#### Problem requirements
Please return all lines from the records below that include the string "orange".

Dataset items
»»

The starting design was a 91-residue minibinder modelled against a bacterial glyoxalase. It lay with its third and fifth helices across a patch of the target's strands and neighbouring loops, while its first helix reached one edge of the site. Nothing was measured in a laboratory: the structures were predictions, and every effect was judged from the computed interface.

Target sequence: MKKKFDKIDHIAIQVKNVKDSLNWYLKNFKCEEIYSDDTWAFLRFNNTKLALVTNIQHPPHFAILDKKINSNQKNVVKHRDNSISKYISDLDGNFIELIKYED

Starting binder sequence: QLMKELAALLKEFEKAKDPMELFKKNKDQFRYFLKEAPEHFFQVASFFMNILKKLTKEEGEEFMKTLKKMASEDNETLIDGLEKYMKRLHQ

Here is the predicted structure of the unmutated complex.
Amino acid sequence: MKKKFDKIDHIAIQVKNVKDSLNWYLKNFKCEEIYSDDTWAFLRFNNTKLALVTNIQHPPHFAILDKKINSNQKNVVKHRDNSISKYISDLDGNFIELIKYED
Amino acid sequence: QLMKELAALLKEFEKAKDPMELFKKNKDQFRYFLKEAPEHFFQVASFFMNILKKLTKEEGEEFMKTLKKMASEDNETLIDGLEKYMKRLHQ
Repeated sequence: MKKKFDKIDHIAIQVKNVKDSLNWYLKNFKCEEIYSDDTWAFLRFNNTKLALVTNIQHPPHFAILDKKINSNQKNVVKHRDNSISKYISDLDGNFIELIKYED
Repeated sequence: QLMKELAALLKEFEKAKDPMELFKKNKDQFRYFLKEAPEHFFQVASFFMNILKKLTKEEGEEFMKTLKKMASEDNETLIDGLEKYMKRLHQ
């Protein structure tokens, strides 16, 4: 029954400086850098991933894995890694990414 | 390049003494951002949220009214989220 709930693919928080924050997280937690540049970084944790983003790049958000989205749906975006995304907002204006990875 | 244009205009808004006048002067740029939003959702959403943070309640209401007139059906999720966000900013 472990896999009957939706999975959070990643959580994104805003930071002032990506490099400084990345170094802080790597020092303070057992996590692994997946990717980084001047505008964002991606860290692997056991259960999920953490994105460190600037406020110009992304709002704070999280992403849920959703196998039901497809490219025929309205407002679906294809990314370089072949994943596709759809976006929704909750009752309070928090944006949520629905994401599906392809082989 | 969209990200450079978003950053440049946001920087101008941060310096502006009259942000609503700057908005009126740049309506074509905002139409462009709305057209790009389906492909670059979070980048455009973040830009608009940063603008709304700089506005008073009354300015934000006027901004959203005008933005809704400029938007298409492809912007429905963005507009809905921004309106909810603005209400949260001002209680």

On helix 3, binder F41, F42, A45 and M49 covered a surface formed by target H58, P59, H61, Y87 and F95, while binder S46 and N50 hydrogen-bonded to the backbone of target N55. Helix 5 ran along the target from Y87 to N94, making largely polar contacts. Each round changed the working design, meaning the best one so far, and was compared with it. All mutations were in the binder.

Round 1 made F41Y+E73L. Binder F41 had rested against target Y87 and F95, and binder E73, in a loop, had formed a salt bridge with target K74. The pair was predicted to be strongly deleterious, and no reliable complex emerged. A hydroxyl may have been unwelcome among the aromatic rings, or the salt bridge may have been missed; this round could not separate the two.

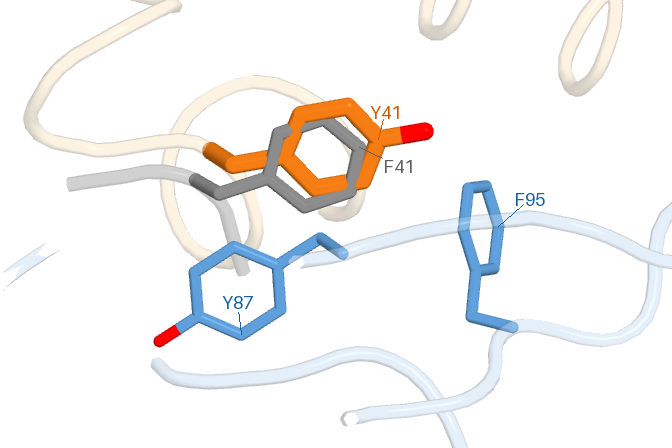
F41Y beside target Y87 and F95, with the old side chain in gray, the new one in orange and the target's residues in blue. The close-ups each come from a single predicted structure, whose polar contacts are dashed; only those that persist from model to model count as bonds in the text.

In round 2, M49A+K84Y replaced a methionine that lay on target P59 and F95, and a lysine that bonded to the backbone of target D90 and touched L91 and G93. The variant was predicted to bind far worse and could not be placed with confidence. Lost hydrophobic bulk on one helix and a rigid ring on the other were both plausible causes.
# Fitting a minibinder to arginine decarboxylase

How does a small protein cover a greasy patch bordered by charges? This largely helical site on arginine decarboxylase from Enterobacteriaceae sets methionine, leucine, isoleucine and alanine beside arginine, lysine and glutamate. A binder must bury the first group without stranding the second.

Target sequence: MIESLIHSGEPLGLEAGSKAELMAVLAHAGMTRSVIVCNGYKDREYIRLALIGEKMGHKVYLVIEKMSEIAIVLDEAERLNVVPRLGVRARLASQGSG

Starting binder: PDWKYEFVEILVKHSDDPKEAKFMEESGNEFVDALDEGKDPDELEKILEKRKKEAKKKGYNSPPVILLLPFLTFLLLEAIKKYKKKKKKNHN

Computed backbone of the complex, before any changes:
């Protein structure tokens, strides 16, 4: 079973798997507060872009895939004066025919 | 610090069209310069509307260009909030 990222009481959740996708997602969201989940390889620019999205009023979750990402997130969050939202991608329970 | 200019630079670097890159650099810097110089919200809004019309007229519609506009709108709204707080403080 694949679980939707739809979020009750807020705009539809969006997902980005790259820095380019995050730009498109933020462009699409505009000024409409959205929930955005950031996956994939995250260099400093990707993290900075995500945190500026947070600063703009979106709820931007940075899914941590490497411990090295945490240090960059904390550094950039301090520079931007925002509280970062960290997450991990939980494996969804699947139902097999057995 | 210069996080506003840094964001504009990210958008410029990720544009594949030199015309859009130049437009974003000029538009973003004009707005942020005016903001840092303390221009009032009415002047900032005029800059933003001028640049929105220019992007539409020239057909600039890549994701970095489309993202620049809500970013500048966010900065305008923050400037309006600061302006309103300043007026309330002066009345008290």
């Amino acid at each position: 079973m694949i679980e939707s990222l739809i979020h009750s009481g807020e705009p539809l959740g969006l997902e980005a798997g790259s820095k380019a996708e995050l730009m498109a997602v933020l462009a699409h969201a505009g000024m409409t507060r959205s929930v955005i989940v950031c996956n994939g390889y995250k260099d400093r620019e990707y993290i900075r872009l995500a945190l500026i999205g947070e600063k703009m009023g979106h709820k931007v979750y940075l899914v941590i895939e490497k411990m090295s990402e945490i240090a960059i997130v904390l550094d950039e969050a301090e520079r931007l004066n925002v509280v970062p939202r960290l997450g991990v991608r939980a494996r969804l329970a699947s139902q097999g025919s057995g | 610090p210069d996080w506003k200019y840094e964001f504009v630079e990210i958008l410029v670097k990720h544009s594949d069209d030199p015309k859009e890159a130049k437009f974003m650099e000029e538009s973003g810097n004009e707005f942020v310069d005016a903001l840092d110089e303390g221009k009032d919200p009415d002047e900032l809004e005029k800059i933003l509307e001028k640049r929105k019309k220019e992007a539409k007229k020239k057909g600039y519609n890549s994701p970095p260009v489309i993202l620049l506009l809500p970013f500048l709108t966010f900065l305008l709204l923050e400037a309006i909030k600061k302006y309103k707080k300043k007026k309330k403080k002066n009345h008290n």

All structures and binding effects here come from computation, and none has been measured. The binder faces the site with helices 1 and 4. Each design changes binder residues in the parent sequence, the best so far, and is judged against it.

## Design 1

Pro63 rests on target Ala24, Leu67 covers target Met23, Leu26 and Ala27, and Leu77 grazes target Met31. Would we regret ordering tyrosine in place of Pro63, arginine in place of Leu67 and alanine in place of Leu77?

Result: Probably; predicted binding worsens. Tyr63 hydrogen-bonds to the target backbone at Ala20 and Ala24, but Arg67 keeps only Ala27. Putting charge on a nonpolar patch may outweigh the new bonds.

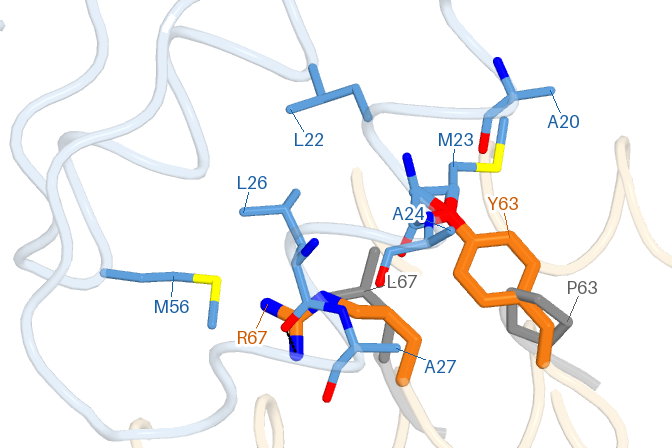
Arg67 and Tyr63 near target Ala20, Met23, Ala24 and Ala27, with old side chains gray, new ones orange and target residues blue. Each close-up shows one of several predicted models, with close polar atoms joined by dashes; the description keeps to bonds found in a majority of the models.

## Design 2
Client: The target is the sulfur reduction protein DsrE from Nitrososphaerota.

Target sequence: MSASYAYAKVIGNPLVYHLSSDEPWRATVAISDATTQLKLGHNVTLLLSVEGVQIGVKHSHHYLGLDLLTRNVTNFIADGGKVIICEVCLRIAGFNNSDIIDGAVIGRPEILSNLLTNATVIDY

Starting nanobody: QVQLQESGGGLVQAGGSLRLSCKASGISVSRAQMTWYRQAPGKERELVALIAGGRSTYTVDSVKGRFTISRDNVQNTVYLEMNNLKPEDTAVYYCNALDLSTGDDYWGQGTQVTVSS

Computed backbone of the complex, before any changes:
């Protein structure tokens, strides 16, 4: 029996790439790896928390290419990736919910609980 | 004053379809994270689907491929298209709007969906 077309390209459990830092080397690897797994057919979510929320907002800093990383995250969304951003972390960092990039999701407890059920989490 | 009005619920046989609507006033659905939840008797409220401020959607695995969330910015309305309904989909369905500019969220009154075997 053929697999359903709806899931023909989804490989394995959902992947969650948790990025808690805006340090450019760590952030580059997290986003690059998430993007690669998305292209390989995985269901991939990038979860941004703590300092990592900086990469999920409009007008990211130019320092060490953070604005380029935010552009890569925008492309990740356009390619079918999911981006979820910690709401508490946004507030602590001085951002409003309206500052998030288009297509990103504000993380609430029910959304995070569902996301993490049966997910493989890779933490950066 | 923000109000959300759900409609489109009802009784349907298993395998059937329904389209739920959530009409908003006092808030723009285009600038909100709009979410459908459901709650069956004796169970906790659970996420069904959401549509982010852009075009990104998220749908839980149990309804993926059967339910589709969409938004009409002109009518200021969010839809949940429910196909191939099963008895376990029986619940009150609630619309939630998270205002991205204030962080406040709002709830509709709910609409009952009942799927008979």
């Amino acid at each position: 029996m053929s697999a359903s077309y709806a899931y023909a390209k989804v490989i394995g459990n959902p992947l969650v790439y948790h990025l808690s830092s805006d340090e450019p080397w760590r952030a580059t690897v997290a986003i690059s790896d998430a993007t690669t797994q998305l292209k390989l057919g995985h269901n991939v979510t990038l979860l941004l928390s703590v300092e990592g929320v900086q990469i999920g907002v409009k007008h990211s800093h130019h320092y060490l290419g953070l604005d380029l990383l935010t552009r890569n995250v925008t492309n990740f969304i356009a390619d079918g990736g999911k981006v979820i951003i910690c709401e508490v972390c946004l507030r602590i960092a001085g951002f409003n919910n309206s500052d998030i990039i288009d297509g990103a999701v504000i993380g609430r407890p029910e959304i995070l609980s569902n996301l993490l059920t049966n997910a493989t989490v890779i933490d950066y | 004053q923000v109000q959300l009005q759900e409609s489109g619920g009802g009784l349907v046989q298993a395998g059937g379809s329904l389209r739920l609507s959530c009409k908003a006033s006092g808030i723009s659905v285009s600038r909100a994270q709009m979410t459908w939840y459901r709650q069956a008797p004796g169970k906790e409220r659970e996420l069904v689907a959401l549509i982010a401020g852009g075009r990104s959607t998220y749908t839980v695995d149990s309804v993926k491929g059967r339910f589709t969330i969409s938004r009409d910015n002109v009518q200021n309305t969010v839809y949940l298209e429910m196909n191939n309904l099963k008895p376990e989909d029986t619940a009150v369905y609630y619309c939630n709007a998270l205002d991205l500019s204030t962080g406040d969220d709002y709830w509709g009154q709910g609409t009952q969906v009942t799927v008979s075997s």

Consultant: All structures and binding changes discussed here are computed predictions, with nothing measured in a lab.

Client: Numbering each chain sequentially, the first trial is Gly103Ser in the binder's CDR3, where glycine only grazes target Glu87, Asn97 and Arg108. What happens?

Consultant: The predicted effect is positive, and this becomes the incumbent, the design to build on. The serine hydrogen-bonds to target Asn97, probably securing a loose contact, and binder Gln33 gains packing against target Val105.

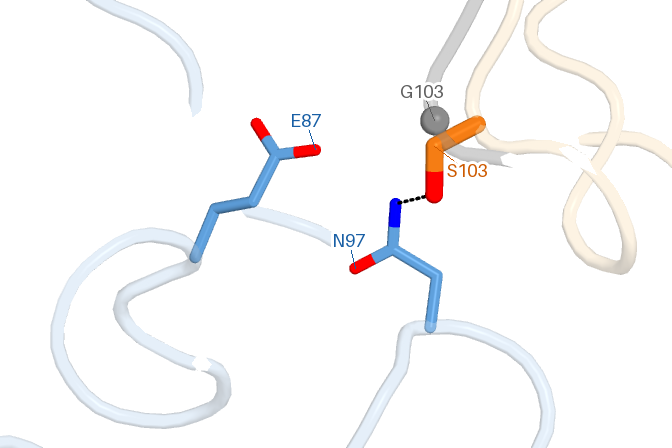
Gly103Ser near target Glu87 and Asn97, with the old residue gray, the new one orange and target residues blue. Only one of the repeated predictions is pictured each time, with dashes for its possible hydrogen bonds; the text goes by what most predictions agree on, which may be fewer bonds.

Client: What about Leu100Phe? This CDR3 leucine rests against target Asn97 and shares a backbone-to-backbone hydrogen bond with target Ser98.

««

#### Answer
F41Y beside target Y87 and F95, with the old side chain in gray, the new one in orange and the target's residues in blue. The close-ups each come from a single predicted structure, whose polar contacts are dashed; only those that persist from model to model count as bonds in the text.
Arg67 and Tyr63 near target Ala20, Met23, Ala24 and Ala27, with old side chains gray, new ones orange and target residues blue. Each close-up shows one of several predicted models, with close polar atoms joined by dashes; the description keeps to bonds found in a majority of the models.
Gly103Ser near target Glu87 and Asn97, with the old residue gray, the new one orange and target residues blue. Only one of the repeated predictions is pictured each time, with dashes for its possible hydrogen bonds; the text goes by what most predictions agree on, which may be fewer bonds.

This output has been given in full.